__Task objective__.
Isolate every line in the data with the string "reaches" and copy it.

__The data__.
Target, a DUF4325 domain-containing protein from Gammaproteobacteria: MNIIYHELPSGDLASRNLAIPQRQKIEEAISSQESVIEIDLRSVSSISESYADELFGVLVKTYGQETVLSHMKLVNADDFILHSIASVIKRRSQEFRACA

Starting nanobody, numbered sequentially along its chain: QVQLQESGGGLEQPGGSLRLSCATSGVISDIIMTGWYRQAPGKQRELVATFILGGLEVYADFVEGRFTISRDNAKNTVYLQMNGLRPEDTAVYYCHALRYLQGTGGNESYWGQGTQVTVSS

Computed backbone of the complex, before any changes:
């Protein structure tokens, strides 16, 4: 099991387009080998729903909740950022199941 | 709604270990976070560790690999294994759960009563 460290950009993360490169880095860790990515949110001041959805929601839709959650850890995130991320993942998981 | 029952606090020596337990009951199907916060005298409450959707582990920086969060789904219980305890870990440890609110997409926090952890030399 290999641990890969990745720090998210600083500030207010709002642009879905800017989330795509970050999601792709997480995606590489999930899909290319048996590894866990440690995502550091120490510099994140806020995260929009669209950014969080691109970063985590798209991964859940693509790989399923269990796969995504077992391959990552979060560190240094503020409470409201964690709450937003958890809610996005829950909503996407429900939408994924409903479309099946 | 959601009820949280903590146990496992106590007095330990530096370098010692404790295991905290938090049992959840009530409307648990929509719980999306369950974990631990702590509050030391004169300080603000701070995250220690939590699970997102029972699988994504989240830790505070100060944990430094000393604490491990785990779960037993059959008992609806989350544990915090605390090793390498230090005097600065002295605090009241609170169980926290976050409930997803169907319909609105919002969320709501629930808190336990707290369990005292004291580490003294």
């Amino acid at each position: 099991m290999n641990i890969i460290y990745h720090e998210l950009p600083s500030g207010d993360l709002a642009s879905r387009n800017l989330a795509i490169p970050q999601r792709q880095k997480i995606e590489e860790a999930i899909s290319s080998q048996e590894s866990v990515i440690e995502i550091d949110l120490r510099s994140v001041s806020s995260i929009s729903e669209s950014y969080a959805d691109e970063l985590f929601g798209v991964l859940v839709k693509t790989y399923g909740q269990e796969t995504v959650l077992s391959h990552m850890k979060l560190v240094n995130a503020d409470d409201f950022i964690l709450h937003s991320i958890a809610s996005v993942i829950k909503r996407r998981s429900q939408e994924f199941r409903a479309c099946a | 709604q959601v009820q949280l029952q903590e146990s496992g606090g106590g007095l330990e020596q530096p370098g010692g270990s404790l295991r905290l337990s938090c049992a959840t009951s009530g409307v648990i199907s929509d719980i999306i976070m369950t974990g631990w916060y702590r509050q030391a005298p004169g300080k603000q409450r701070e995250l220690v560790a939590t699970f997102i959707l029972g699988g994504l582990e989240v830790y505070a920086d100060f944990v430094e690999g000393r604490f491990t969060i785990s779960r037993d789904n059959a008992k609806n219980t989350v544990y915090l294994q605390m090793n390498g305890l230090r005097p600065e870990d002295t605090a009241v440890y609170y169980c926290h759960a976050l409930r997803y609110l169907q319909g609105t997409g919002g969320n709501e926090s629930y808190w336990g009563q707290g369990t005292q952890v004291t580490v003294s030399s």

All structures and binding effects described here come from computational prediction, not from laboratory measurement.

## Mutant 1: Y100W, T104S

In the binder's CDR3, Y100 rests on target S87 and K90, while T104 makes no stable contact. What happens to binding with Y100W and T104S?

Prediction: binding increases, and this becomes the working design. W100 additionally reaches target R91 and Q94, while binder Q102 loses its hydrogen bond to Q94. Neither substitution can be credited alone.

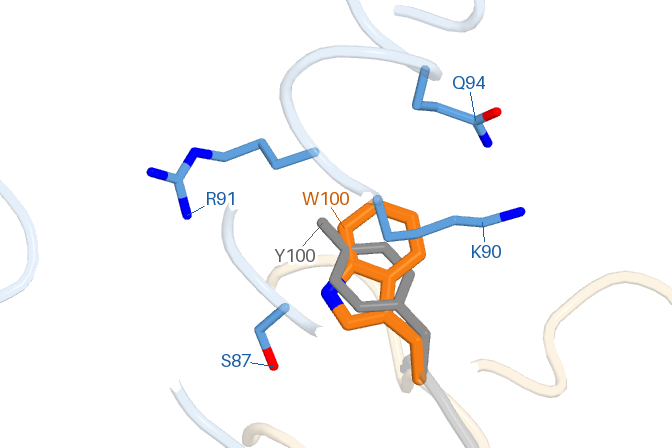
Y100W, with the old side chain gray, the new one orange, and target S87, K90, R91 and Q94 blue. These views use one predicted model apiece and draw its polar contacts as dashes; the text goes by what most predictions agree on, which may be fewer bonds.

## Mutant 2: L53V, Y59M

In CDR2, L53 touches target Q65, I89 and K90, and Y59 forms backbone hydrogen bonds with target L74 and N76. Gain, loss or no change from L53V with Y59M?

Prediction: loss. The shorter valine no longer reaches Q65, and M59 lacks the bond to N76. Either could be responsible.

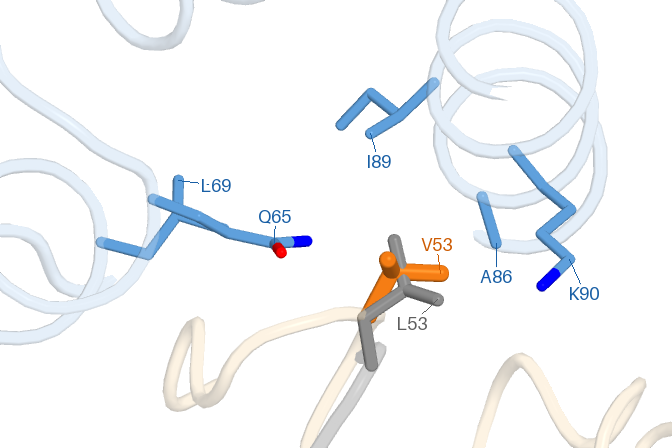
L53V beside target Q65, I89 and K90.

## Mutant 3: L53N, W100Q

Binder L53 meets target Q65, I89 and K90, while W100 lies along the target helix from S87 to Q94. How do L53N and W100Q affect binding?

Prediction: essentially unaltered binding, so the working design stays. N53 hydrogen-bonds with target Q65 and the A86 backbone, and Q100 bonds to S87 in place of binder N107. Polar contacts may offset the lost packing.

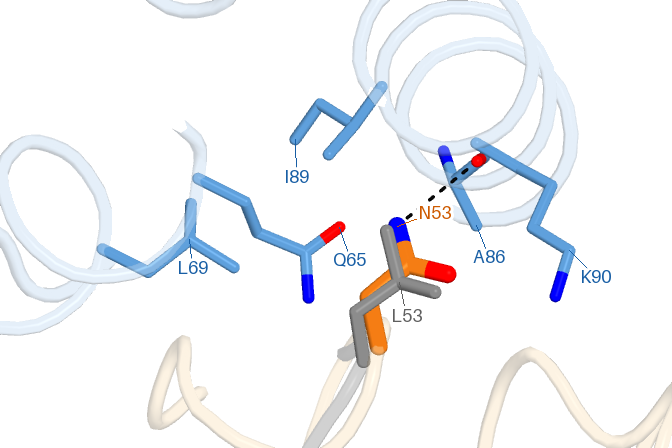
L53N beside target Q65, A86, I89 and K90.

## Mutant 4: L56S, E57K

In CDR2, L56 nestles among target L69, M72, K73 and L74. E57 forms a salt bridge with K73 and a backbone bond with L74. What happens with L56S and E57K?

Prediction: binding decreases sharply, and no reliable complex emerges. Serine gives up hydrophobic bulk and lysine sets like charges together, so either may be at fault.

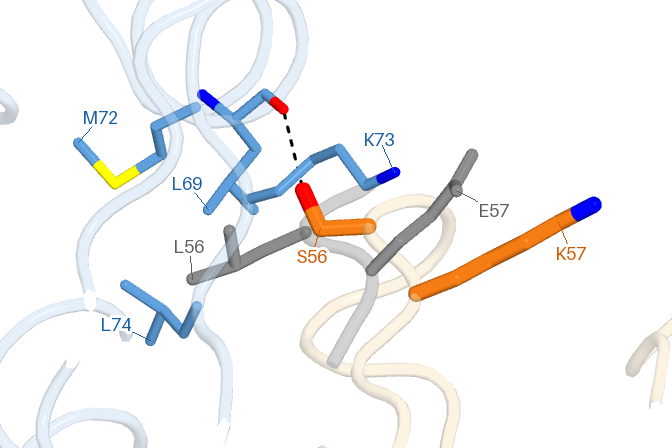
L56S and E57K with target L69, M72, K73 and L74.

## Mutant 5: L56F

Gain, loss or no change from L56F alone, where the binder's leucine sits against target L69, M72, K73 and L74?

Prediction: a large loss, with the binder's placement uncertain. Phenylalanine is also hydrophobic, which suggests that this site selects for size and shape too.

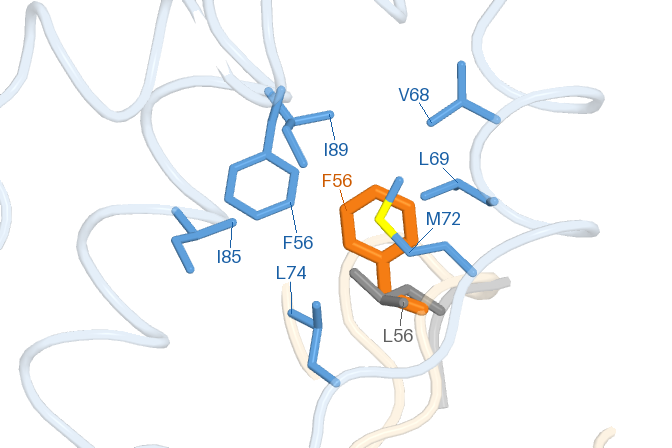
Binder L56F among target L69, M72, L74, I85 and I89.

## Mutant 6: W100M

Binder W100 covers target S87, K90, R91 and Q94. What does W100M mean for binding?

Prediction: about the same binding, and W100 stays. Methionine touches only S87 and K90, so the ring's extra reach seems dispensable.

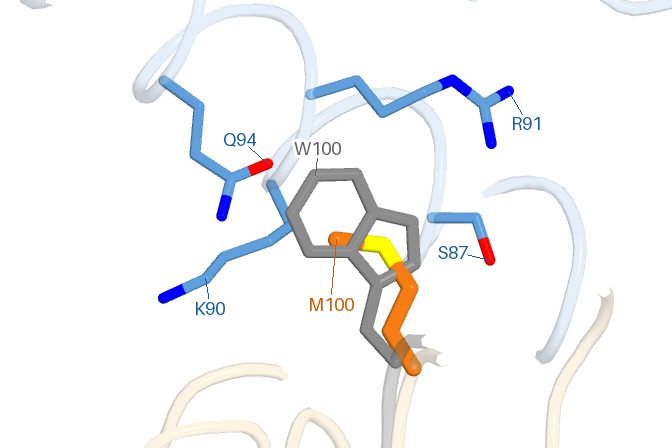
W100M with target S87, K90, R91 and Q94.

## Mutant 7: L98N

__Output for this exercise__.
Prediction: binding increases, and this becomes the working design. W100 additionally reaches target R91 and Q94, while binder Q102 loses its hydrogen bond to Q94. Neither substitution can be credited alone.
Prediction: loss. The shorter valine no longer reaches Q65, and M59 lacks the bond to N76. Either could be responsible.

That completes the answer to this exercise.